*** The data
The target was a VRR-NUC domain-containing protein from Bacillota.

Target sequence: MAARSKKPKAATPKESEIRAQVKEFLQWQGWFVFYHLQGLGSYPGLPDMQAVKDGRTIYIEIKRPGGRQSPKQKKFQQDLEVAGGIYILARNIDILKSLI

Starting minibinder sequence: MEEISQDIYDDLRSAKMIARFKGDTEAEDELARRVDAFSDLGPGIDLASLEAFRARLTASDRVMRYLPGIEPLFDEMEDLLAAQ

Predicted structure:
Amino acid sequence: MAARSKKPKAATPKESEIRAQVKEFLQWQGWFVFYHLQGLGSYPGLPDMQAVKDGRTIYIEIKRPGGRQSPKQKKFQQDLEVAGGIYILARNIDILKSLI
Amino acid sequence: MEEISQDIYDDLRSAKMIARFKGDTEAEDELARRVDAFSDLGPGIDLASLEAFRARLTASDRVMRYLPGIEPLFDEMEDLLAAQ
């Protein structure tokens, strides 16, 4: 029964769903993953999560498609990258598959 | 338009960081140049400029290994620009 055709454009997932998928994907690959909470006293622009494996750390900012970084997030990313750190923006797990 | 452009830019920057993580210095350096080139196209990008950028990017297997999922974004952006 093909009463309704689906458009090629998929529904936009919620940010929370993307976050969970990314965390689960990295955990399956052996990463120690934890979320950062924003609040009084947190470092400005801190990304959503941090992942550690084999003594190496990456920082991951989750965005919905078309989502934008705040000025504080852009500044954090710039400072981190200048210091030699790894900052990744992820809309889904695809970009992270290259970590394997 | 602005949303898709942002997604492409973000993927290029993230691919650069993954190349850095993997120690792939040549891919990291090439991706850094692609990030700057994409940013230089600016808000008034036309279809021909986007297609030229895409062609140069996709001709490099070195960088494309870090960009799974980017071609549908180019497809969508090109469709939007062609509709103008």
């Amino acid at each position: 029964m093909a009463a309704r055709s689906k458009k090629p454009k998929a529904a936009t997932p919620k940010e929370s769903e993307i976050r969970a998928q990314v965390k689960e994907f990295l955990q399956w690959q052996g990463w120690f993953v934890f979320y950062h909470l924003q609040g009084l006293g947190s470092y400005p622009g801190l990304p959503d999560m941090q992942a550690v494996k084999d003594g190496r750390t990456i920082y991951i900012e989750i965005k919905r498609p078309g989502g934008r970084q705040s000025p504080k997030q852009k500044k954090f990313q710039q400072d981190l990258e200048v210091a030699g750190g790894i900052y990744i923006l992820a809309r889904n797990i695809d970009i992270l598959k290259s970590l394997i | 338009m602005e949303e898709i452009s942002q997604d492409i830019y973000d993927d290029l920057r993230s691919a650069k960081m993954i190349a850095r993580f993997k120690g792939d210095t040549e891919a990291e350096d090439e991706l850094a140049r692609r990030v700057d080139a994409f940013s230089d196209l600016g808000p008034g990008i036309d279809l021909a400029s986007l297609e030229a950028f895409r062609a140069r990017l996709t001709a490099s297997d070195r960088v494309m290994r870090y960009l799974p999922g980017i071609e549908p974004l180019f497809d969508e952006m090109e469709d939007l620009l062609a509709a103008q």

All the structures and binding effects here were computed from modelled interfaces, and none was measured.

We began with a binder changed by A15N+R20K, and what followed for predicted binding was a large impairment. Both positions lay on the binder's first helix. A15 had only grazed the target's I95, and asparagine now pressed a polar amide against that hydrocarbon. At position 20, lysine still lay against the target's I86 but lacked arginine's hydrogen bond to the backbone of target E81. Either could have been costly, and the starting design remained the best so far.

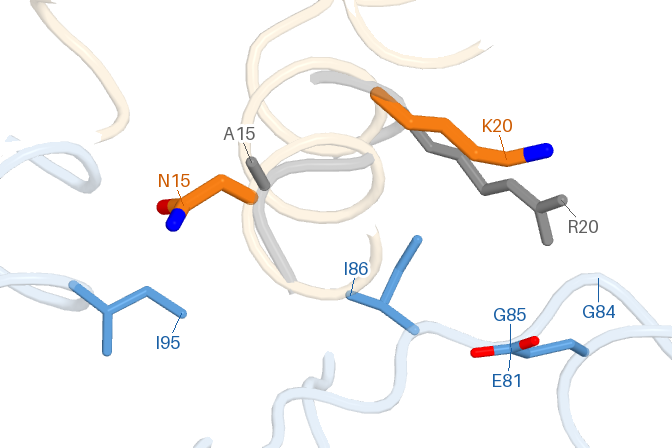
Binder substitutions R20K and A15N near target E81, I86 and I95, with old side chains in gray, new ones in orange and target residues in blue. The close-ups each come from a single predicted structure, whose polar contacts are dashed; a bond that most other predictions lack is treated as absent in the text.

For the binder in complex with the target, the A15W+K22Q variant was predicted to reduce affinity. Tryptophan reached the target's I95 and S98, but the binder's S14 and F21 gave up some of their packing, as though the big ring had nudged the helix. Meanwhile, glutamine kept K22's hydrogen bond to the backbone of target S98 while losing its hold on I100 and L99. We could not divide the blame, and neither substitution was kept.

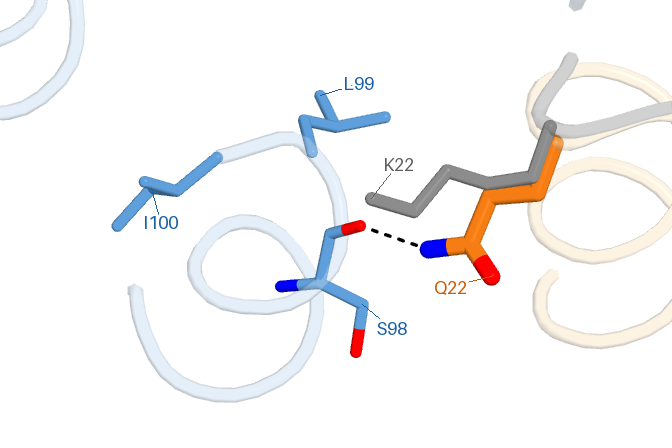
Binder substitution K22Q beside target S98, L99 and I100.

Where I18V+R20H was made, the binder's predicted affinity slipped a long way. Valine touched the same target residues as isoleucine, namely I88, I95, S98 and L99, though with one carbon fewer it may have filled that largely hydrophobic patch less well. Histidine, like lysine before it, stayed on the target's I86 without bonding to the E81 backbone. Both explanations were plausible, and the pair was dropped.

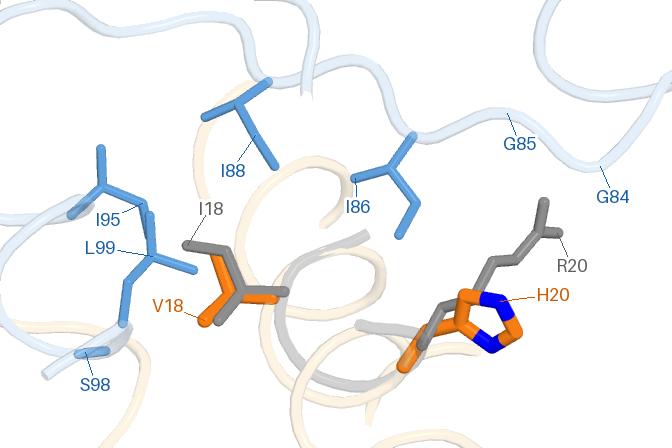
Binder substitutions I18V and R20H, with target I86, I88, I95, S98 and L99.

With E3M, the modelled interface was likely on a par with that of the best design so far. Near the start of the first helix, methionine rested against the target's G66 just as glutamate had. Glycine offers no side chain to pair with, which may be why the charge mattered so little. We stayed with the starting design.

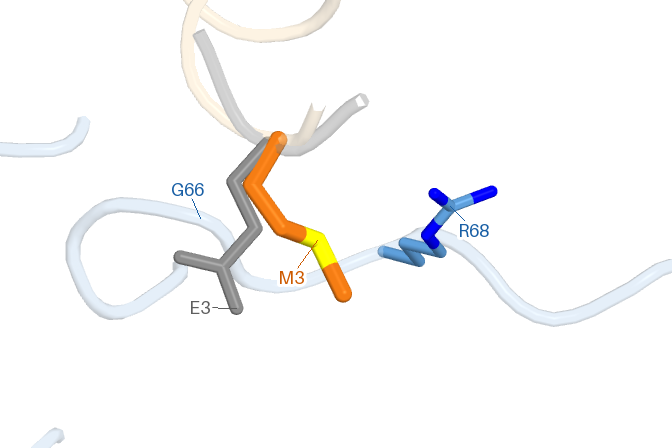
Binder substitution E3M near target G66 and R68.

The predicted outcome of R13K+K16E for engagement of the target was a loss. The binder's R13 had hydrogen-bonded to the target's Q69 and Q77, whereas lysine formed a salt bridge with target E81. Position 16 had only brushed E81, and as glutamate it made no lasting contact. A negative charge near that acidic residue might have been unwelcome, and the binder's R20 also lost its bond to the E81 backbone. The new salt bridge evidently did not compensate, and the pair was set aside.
******
*** The data
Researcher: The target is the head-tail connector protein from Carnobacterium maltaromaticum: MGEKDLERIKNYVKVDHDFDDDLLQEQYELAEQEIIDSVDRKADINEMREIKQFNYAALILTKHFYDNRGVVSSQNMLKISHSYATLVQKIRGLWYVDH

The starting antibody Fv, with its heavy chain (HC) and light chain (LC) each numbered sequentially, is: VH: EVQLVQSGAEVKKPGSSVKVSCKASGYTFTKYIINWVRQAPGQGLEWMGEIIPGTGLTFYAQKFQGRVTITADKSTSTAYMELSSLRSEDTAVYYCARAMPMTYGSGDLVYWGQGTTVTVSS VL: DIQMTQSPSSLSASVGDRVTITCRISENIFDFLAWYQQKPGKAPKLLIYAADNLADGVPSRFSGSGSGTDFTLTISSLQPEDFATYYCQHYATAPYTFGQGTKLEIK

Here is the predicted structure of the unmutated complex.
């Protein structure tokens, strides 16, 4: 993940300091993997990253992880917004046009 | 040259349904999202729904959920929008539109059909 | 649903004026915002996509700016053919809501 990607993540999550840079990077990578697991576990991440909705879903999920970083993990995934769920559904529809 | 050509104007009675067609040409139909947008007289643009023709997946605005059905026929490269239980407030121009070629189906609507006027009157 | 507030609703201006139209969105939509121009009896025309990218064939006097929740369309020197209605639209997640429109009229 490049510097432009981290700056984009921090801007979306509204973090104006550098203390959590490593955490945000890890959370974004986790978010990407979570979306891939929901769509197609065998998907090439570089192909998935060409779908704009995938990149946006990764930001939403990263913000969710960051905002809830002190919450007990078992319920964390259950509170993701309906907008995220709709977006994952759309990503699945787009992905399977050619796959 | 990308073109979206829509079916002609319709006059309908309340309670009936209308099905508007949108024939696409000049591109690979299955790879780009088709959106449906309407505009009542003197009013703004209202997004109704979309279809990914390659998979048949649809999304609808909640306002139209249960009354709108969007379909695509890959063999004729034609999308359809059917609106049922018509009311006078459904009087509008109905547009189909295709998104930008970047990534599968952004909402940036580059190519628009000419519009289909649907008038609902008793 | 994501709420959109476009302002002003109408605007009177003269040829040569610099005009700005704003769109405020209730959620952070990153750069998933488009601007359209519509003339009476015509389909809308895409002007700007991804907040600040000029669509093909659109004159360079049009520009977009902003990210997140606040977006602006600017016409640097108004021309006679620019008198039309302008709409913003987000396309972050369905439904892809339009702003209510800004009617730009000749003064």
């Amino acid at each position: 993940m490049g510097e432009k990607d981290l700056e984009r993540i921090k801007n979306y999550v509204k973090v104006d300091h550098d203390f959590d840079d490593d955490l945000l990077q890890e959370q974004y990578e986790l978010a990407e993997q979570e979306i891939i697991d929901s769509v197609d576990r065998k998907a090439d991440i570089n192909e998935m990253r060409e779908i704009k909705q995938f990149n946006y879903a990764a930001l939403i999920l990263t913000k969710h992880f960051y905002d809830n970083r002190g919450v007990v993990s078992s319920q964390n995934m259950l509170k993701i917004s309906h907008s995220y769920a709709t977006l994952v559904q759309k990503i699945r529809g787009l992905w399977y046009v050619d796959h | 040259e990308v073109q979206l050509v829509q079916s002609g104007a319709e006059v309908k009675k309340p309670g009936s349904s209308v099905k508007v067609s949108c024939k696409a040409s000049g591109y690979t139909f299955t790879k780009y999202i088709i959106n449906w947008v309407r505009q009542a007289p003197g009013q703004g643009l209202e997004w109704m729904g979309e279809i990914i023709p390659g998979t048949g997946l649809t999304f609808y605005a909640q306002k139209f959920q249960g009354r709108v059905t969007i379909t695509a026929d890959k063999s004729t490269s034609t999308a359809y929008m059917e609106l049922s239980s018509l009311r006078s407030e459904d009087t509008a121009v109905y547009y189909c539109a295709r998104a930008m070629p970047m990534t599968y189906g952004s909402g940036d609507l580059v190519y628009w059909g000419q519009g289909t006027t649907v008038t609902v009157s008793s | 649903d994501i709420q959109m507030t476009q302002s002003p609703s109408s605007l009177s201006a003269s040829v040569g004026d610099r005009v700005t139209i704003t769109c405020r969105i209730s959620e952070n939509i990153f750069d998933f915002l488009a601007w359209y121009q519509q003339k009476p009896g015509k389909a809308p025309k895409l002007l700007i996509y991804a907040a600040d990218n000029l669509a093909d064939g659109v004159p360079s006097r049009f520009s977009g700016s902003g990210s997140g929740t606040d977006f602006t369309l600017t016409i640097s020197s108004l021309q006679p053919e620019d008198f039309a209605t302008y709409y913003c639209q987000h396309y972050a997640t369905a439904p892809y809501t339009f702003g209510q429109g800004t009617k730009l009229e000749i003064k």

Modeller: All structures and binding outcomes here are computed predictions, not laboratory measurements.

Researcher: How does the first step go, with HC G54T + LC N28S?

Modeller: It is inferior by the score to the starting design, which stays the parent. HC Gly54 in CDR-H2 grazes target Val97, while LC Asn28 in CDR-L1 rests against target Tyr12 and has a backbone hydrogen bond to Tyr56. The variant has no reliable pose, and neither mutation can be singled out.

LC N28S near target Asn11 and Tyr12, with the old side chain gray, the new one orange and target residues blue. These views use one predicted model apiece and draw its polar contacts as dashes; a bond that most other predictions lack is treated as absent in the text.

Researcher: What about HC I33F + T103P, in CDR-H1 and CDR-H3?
******
*** The data
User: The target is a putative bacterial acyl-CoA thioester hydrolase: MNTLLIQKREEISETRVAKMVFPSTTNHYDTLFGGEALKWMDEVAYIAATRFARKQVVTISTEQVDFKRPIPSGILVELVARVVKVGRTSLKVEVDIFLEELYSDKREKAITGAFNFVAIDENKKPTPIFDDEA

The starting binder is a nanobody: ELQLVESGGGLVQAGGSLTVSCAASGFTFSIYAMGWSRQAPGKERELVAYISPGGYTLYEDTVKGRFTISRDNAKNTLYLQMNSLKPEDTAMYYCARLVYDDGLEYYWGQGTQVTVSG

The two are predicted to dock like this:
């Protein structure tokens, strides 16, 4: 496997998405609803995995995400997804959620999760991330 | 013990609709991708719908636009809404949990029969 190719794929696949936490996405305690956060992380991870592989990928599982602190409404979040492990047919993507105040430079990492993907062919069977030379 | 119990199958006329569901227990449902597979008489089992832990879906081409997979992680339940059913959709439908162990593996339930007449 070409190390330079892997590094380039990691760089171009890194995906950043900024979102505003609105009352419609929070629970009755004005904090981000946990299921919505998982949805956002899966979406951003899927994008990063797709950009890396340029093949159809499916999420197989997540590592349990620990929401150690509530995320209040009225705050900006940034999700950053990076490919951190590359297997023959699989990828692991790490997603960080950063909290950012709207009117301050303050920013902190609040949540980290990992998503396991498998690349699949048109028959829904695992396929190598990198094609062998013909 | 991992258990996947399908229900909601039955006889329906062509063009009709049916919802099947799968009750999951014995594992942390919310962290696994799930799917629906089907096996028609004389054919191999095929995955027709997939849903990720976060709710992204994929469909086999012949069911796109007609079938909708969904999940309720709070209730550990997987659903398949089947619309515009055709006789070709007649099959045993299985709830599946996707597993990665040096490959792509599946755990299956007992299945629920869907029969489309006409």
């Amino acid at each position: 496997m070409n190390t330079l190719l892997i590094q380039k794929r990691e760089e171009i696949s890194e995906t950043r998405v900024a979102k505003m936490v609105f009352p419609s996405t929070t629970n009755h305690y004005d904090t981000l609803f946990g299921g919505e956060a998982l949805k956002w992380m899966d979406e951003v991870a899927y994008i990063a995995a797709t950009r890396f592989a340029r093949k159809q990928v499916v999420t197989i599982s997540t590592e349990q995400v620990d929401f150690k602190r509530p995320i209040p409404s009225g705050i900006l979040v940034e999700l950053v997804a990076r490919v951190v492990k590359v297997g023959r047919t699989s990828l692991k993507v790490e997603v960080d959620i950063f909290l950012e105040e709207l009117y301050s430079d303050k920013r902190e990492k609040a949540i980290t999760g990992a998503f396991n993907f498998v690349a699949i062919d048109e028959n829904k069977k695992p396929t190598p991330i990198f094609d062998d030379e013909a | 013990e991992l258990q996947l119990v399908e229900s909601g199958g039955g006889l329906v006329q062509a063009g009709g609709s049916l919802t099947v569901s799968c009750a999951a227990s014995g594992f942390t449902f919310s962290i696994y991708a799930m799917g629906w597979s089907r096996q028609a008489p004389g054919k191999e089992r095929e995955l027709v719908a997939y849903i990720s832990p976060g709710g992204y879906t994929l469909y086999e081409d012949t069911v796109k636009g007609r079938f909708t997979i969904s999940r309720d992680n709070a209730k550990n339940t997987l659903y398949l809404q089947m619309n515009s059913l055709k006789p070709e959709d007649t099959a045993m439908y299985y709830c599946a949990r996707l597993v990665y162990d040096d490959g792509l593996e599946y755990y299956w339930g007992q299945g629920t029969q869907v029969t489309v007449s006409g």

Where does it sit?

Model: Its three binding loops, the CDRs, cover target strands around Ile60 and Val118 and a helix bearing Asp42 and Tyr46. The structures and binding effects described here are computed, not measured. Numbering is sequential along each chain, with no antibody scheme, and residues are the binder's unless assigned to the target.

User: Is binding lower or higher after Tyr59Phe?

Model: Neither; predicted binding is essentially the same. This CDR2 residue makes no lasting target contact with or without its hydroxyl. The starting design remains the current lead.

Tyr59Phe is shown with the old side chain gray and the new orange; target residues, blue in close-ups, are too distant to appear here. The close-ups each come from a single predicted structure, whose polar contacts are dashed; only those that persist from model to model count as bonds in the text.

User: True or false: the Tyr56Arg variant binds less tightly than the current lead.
******
Each line of the entries above that contains "MAARSKKPKAATPKESEIRAQVKEFLQWQGWFVFYHLQGLGSYPGLPDMQAVKDGRTIYIEIKRPGGRQSPKQKKFQQDLEVAGGIYILARNIDILKSLI" must be copied into the answer.

§ Solution for this exercise:
Target sequence: MAARSKKPKAATPKESEIRAQVKEFLQWQGWFVFYHLQGLGSYPGLPDMQAVKDGRTIYIEIKRPGGRQSPKQKKFQQDLEVAGGIYILARNIDILKSLI
Amino acid sequence: MAARSKKPKAATPKESEIRAQVKEFLQWQGWFVFYHLQGLGSYPGLPDMQAVKDGRTIYIEIKRPGGRQSPKQKKFQQDLEVAGGIYILARNIDILKSLI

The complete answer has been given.